Exercise goal:
Would you please repeat exactly the entries below, starting at the line with "Mutant 8. Consider" and ending at the line with "The p.Leu100Arg/p.Asp101Tyr sites", and nothing outside that range? Leave out the pictures.

Records shown:
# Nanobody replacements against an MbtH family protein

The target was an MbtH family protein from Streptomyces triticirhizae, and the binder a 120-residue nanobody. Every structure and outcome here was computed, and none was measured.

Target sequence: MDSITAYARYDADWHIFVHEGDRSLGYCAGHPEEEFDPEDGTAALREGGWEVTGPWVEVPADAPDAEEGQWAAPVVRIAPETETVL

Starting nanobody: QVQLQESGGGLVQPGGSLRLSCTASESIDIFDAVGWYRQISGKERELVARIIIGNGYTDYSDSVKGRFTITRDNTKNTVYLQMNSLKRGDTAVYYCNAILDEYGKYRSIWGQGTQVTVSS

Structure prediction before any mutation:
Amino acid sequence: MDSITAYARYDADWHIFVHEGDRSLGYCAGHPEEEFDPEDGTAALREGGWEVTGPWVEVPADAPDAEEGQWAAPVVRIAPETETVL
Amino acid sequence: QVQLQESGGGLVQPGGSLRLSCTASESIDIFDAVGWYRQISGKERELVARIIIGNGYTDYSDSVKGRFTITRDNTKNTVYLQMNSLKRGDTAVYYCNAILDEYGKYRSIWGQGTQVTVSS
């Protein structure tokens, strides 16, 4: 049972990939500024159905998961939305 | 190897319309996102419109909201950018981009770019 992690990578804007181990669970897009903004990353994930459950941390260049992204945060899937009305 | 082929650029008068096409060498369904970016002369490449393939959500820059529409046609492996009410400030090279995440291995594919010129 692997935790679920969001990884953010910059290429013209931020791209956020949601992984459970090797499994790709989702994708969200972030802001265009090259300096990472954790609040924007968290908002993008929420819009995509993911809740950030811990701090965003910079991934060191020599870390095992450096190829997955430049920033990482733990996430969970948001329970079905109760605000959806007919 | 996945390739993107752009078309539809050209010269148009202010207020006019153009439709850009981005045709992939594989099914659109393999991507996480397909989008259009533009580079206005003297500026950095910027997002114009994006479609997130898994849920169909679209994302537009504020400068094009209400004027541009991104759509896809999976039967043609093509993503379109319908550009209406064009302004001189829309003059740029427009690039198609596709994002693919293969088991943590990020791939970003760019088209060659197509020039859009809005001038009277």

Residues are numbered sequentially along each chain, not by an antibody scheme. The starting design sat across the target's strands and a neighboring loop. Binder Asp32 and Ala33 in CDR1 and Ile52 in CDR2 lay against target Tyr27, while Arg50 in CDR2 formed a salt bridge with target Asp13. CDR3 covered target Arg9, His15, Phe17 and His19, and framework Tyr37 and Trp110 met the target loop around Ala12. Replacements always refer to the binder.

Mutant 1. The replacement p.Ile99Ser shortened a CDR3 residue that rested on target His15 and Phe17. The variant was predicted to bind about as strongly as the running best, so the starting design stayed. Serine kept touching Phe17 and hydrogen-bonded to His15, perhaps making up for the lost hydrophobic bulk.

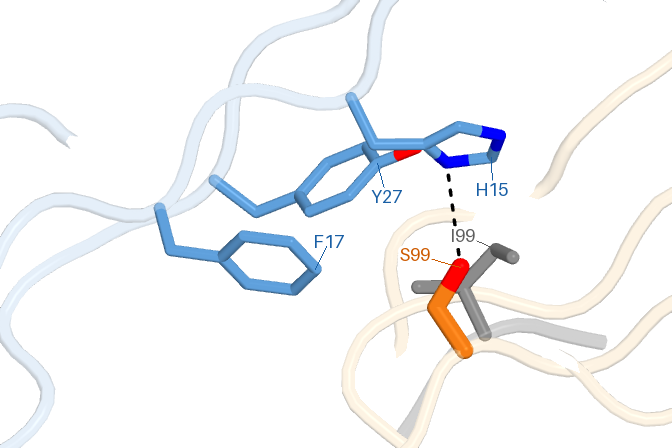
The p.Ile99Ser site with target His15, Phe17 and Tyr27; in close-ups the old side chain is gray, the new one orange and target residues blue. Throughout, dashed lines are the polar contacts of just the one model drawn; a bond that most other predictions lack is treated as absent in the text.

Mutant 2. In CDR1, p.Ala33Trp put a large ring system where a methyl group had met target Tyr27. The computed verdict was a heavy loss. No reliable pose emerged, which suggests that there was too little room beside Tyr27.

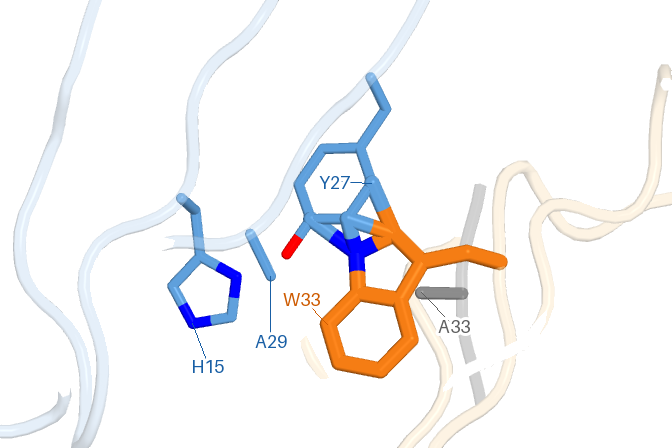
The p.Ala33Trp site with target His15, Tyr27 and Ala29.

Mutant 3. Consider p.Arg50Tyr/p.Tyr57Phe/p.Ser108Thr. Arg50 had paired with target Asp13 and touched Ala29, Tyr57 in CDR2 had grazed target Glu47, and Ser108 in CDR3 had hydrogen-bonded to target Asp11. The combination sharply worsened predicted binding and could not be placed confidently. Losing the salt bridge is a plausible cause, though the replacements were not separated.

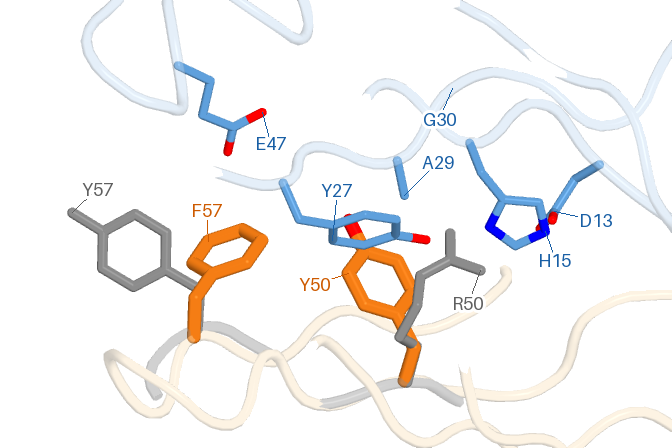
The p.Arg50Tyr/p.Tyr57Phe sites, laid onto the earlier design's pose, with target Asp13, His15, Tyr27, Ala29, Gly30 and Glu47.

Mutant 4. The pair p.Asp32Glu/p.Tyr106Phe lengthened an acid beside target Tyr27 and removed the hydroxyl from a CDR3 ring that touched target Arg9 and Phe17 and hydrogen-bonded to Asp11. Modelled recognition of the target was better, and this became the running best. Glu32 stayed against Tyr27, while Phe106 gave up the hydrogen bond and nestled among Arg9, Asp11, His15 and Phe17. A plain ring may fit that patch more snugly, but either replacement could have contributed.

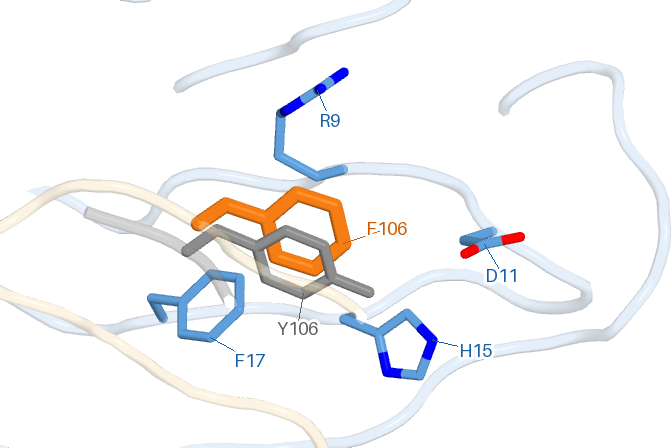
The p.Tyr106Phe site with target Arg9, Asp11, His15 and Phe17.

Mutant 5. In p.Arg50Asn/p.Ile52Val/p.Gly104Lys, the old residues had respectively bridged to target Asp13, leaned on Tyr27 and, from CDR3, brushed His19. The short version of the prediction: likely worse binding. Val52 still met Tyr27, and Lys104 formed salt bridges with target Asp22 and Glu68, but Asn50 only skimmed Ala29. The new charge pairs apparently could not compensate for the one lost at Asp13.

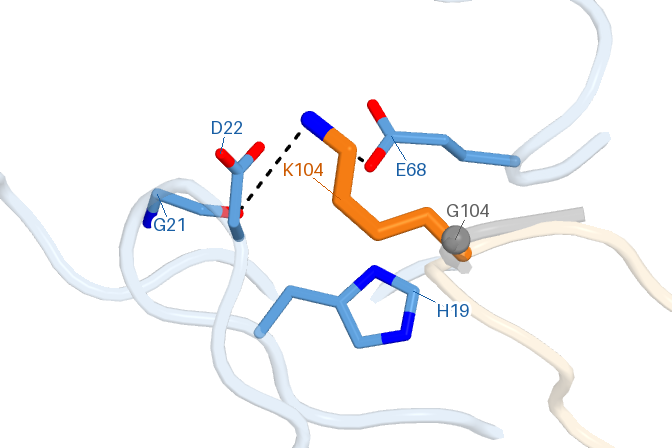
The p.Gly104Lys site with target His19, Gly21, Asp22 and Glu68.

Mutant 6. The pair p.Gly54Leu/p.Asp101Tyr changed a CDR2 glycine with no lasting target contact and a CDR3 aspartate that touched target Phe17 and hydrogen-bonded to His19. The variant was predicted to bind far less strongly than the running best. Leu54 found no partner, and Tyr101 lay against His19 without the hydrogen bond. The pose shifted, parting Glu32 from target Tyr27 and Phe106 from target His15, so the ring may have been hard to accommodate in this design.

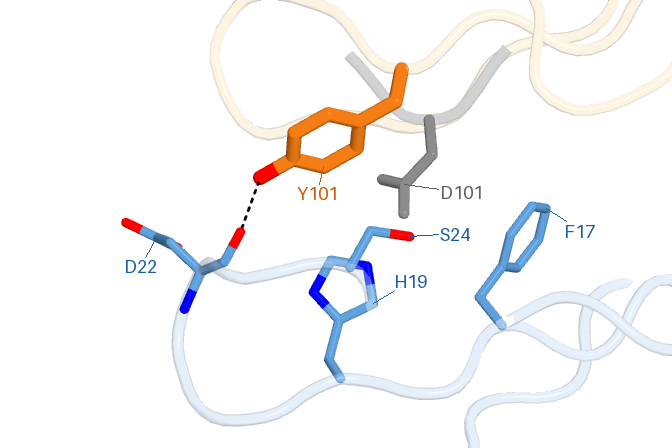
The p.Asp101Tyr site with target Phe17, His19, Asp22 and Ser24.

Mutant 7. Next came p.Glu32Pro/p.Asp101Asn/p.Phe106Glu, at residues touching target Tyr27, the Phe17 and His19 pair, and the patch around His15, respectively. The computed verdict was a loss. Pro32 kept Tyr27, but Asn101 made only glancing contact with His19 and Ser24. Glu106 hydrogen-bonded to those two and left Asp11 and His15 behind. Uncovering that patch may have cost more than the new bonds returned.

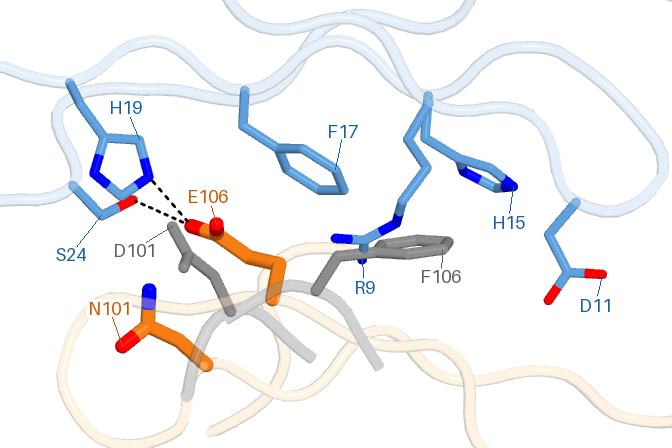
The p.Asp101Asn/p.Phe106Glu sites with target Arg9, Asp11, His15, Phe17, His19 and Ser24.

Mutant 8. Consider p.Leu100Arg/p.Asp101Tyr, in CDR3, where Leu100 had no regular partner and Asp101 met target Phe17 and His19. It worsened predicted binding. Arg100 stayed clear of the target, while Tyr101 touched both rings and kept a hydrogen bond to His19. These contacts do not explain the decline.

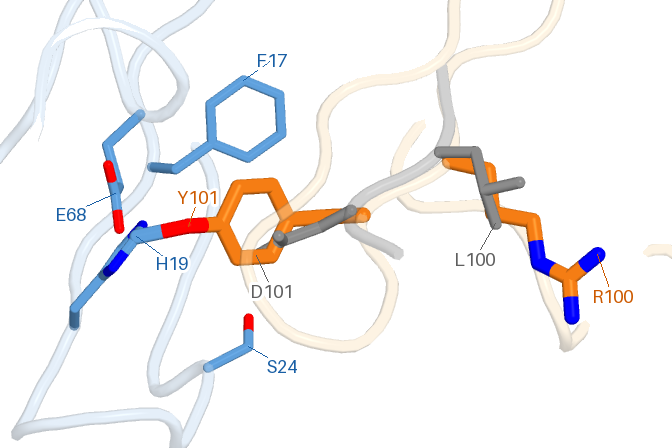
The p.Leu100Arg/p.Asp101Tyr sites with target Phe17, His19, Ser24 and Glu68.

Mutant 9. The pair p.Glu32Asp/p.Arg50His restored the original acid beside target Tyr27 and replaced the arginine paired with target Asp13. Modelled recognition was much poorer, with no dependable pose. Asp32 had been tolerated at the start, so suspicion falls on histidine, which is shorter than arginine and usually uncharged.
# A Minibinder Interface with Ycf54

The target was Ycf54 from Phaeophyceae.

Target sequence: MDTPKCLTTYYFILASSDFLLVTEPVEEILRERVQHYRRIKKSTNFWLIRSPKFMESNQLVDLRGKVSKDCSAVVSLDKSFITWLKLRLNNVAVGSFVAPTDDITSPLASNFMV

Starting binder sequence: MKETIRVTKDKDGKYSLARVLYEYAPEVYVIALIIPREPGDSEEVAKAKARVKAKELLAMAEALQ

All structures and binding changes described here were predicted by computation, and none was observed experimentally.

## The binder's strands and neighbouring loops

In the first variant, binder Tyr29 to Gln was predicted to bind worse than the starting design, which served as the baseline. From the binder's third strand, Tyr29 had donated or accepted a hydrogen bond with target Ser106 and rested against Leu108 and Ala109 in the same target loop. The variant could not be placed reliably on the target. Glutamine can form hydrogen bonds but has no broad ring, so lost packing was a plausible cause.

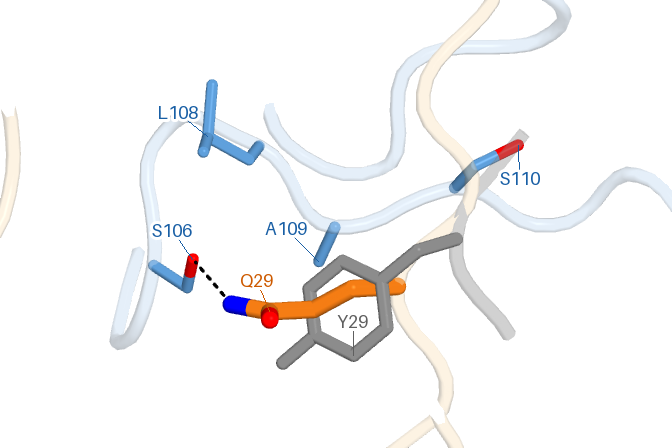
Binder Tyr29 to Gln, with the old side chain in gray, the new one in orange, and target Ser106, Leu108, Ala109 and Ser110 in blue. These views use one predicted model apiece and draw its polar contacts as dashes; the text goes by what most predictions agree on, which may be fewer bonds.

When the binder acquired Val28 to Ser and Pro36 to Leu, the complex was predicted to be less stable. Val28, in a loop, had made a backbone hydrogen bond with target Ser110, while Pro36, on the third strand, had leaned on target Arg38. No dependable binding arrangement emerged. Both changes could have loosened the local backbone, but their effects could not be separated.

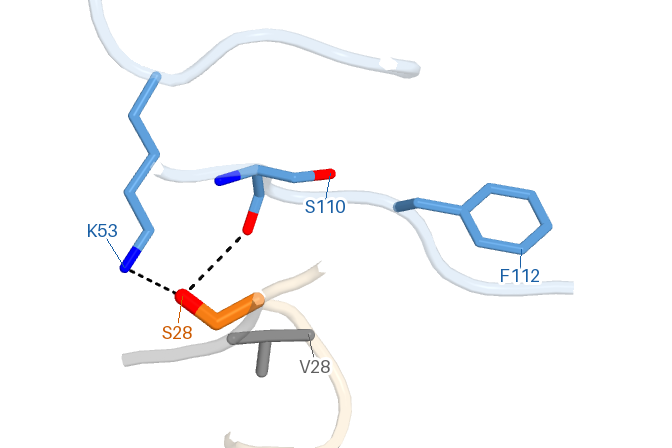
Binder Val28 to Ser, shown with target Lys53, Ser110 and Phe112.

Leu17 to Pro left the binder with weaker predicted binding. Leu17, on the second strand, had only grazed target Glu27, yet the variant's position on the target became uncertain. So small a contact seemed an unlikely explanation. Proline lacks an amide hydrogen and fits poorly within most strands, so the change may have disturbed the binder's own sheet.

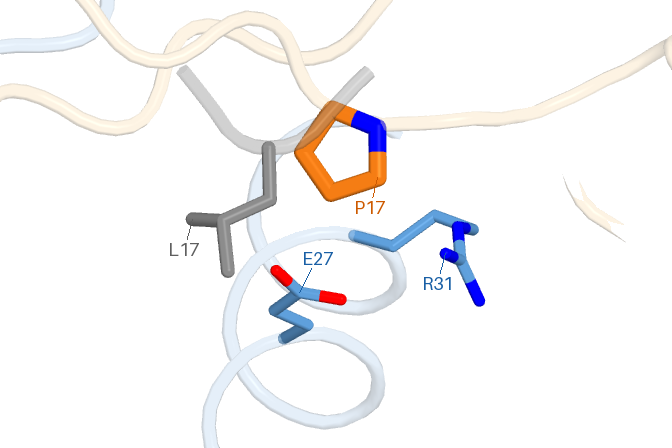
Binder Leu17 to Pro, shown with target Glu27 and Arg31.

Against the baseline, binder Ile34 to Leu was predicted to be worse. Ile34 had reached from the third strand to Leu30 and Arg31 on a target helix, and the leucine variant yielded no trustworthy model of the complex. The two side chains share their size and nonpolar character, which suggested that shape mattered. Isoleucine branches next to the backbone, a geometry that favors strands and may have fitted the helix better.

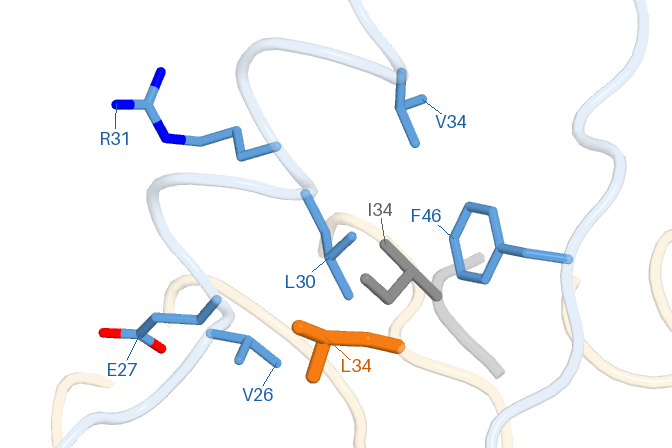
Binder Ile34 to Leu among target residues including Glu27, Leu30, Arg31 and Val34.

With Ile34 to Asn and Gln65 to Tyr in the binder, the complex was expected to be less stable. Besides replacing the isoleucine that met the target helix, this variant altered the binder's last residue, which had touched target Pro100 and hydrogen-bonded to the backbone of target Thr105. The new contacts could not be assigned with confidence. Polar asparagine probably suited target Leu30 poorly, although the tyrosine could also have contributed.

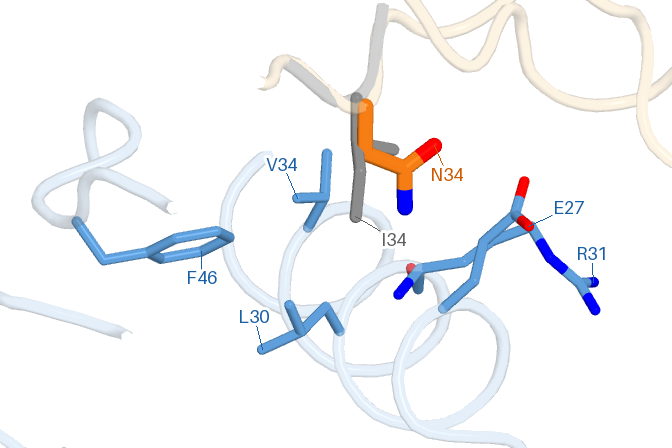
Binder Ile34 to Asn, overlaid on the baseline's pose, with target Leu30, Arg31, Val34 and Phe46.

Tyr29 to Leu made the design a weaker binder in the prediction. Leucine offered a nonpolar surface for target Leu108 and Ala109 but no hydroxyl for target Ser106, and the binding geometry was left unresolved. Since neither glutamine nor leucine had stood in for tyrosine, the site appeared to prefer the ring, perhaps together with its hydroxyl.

Response area:
Mutant 8. Consider p.Leu100Arg/p.Asp101Tyr, in CDR3, where Leu100 had no regular partner and Asp101 met target Phe17 and His19. It worsened predicted binding. Arg100 stayed clear of the target, while Tyr101 touched both rings and kept a hydrogen bond to His19. These contacts do not explain the decline.

The p.Leu100Arg/p.Asp101Tyr sites with target Phe17, His19, Ser24 and Glu68.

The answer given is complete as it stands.